WHAT YOU WILL DO =
Among the entries that follow, tally the lines with the string "starting". Give no more than the number.

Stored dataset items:
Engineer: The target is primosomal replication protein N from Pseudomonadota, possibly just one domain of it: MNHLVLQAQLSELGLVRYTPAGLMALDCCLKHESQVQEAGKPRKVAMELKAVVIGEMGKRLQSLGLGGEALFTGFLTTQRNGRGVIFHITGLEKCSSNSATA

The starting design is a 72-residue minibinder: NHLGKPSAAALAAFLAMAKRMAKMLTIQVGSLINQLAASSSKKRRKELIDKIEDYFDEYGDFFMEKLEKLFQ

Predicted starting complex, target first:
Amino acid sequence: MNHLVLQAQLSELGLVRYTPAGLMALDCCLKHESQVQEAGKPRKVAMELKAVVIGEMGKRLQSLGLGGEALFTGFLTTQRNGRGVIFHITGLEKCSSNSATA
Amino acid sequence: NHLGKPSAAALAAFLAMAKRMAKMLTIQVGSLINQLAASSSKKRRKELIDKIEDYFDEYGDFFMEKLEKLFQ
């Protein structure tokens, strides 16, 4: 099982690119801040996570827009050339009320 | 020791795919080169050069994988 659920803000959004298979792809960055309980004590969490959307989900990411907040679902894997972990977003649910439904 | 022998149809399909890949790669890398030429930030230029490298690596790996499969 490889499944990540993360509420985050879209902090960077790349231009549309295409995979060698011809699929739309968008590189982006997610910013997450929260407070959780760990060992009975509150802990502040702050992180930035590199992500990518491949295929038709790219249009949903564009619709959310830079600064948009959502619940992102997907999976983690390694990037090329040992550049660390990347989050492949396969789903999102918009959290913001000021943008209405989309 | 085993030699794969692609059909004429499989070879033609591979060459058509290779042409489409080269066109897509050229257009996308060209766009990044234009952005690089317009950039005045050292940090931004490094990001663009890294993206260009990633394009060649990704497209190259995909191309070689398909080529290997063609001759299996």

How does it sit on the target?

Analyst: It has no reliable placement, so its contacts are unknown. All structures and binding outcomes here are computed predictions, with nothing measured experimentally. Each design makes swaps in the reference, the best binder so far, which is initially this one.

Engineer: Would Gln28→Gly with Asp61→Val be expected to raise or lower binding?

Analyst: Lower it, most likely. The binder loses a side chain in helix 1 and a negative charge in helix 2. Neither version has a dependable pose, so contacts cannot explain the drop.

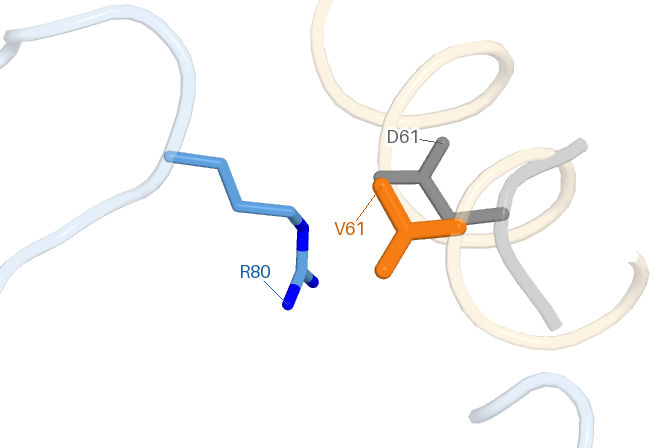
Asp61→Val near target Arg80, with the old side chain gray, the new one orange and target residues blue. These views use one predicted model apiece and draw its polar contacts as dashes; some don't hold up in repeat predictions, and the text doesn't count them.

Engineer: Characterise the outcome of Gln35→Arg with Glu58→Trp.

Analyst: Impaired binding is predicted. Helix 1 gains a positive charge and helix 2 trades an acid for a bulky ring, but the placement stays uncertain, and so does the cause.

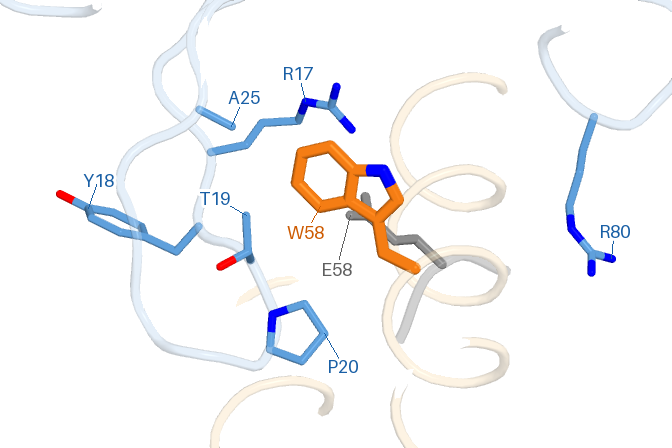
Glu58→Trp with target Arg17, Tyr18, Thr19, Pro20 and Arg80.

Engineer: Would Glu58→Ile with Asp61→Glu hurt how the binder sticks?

COMPLETED EXERCISE =
2